New Delhi, March 28
When it comes to the ratio of goods exports to GDP in the wake of US trade tariffs, India and Japan are the least exposed economies owing to domestic demand strength, a Morgan Stanley report said on Friday.
The ratio of goods exports to GDP is the most important metric; it determines the extent of trade orientation of the economies. This allows global research firms to assess which economy will face more downward pressures on growth.
“India and Japan — these economies have robust tailwinds from domestic demand strength as an offset and relatively lower ratios of goods exports to GDP,” the report mentioned.
The US has also implemented 25 per cent tariffs on auto imports. The report said that the imposition of 25 per cent tariffs on auto and auto parts will affect Japan and Korea the most, as auto exports to US account for 7 per cent of their exports.

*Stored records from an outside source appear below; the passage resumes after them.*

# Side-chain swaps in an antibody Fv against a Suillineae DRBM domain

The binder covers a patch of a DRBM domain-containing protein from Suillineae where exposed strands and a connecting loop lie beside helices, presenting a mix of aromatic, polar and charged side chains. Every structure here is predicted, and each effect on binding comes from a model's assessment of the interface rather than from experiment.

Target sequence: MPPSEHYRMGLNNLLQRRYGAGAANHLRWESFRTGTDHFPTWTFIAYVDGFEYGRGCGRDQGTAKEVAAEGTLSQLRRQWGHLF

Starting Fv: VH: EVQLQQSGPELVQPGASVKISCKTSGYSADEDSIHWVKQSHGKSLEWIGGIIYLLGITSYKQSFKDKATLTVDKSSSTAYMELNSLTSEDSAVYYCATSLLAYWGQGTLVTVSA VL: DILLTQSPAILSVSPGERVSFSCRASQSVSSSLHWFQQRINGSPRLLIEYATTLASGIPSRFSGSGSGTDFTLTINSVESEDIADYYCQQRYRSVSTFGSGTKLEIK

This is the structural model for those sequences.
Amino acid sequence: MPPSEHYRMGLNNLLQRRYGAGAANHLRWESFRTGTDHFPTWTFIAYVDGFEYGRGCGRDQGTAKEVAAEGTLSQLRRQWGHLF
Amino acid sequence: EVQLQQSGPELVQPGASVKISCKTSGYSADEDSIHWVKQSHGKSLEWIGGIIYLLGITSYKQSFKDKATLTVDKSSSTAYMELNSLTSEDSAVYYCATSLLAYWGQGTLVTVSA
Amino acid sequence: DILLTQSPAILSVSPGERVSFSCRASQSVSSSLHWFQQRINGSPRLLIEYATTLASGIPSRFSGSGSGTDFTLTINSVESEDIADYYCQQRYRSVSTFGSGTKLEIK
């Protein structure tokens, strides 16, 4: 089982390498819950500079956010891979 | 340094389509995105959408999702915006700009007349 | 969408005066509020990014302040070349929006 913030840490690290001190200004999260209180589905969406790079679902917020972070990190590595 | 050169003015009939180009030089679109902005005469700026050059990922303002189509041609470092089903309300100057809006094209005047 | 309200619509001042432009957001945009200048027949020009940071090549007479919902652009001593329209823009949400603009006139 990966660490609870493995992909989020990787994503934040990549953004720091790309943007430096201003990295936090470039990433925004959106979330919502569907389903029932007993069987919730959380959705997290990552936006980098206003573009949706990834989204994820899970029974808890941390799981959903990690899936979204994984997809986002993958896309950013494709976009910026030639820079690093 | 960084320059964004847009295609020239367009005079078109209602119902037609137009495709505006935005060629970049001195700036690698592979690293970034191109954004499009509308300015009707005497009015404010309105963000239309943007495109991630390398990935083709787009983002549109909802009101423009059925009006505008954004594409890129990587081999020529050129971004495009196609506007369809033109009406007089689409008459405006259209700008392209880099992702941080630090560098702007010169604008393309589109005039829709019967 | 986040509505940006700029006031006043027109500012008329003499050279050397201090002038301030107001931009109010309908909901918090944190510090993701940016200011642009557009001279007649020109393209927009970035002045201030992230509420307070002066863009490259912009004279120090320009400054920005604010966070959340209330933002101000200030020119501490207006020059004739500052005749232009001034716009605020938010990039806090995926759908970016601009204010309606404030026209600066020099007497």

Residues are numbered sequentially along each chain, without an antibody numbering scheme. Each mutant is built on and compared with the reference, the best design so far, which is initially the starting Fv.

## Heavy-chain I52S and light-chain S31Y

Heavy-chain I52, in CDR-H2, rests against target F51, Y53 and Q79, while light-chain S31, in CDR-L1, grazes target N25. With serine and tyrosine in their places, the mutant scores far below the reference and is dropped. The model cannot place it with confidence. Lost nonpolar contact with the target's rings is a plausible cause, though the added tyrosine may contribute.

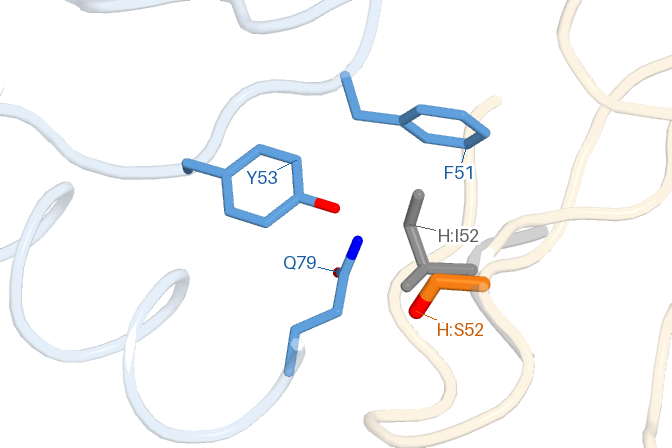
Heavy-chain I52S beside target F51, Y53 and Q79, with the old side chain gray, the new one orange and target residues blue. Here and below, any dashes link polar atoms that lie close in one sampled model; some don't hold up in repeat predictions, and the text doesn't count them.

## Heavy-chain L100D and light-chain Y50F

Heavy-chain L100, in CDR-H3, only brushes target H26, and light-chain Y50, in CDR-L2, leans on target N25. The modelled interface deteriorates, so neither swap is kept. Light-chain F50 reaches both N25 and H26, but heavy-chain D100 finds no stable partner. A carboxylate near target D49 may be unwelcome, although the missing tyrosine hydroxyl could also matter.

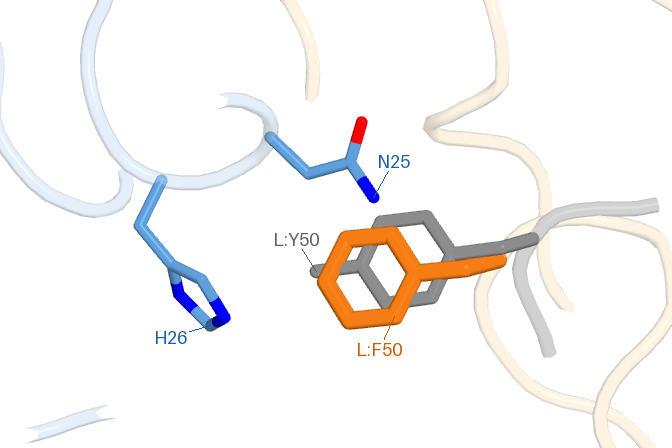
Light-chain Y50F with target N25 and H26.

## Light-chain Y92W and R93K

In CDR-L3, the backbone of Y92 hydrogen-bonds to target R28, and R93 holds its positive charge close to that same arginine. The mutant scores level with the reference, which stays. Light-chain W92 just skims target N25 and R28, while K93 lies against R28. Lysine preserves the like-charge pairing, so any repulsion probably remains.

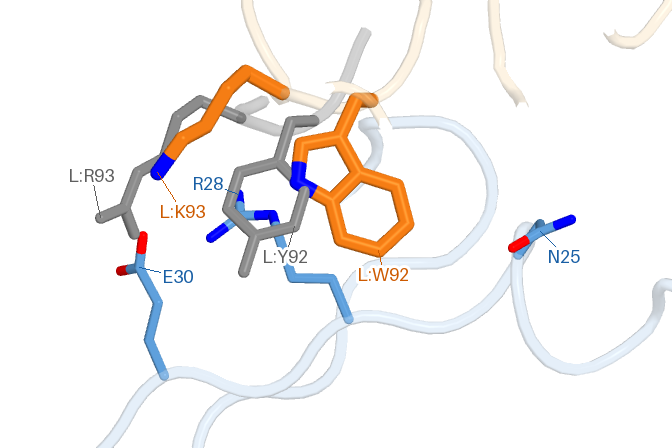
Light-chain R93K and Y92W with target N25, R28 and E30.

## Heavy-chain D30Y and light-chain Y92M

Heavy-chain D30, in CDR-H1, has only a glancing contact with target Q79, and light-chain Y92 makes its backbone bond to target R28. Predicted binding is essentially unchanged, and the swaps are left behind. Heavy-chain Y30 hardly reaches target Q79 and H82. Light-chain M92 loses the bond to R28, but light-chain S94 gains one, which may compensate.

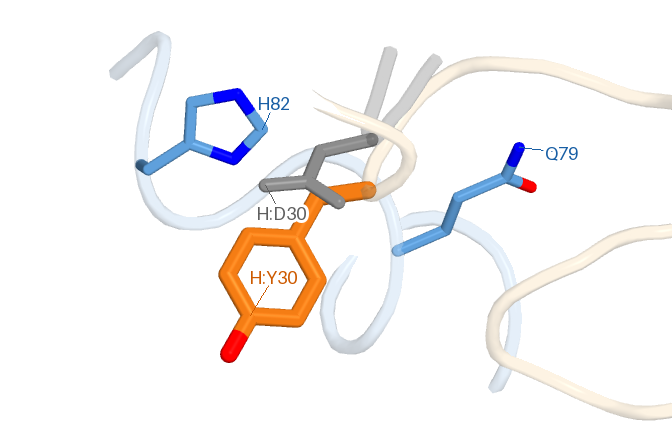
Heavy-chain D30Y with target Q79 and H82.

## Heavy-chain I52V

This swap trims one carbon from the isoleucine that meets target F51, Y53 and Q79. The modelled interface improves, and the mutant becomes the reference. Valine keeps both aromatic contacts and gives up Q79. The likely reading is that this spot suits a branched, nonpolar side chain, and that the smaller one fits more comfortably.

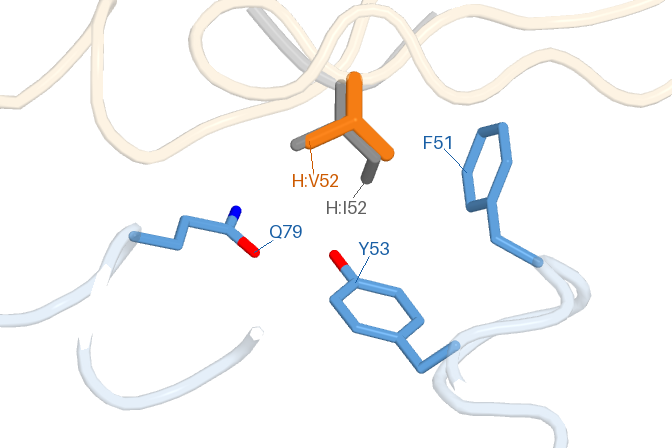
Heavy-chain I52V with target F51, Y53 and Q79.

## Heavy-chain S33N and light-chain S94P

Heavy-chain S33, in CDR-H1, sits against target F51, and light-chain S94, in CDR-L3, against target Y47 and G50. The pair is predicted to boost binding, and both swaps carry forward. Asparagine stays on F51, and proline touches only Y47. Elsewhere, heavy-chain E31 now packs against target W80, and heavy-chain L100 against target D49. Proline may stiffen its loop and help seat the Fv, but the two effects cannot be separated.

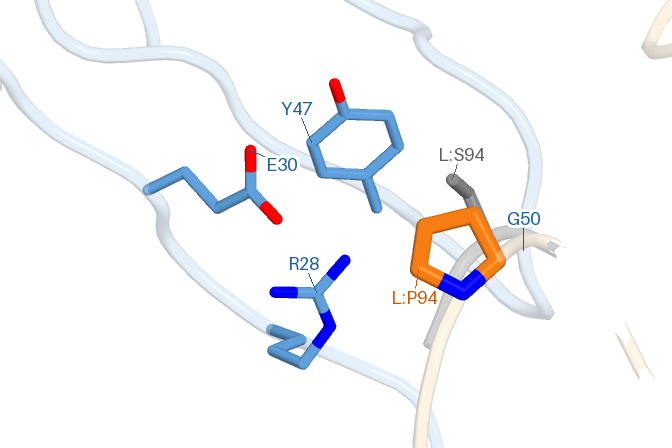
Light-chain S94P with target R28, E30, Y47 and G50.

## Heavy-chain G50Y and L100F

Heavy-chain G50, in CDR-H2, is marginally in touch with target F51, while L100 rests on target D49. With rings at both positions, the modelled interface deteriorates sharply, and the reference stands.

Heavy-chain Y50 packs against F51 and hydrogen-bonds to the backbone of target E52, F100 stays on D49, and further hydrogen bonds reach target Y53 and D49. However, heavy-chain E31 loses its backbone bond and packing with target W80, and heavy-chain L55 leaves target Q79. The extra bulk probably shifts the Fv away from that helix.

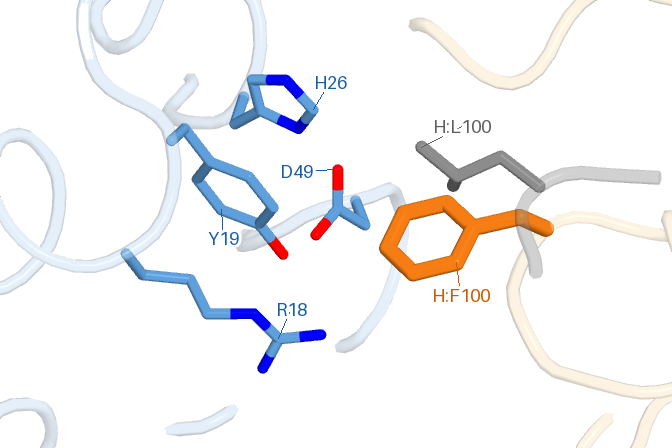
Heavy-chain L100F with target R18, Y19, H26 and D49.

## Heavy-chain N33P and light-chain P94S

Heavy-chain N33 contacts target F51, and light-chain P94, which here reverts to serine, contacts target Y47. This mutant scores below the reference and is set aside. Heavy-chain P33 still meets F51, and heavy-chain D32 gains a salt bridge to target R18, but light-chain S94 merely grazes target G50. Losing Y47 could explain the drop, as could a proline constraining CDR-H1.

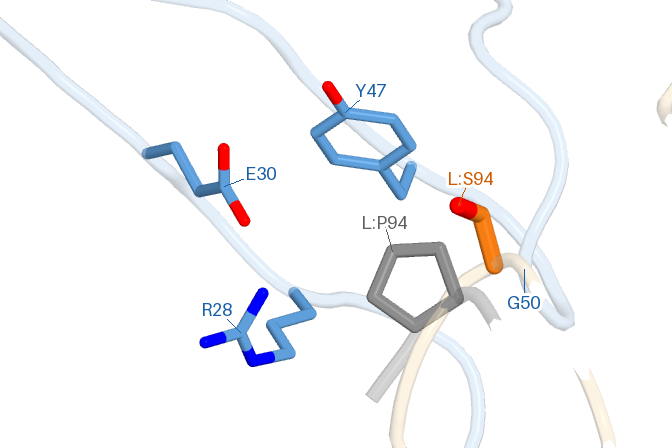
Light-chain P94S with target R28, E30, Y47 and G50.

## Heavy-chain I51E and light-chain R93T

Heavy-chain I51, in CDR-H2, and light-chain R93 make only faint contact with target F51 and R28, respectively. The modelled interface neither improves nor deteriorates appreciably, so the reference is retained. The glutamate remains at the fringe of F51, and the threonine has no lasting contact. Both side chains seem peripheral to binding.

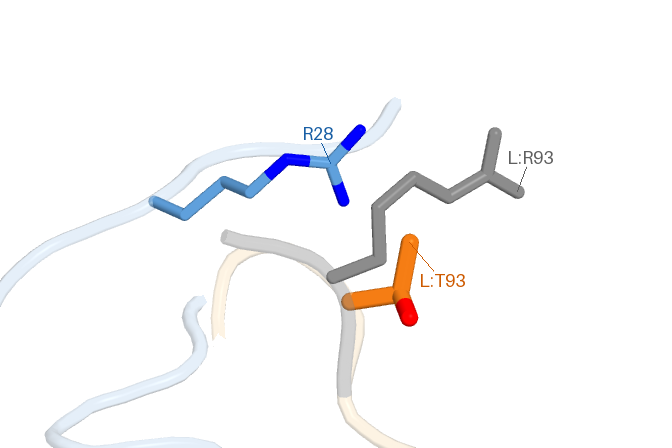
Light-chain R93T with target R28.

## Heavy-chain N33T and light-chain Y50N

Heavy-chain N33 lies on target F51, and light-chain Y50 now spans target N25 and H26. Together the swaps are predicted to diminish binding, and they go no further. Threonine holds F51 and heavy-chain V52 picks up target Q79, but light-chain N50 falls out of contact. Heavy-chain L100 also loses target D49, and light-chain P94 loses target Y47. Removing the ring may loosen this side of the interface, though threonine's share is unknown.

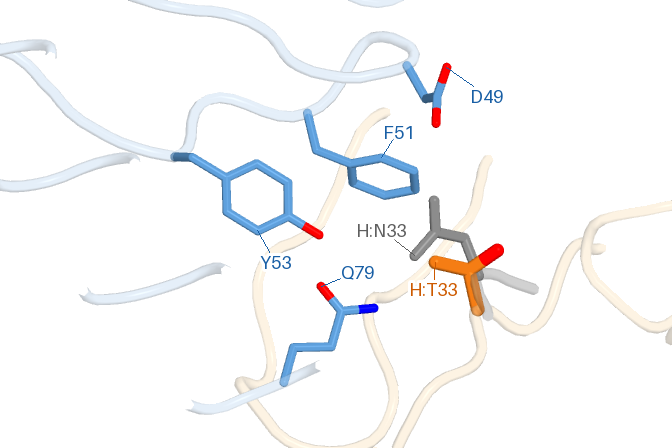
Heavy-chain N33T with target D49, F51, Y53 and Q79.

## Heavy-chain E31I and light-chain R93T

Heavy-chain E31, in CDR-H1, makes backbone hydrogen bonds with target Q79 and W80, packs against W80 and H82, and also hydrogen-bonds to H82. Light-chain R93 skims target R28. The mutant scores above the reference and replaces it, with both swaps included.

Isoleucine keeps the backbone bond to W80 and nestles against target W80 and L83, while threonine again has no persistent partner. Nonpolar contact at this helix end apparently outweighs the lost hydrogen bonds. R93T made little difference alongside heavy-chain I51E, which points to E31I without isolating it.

On April 2, the US administration is likely to propose a plan for addressing reciprocity in trade relations. The US administration also continues to signal that it will impose sectoral tariffs on energy, pharmaceuticals, semiconductors, agriculture, copper, and lumber.
“The potential implementation will almost affect all economies in Asia directly either via economy-specific tariffs or sectoral tariffs. But our key concern remains that elevated levels of policy uncertainty weigh on capex and trade – damaging the business cycle,” the Morgan Stanley report noted.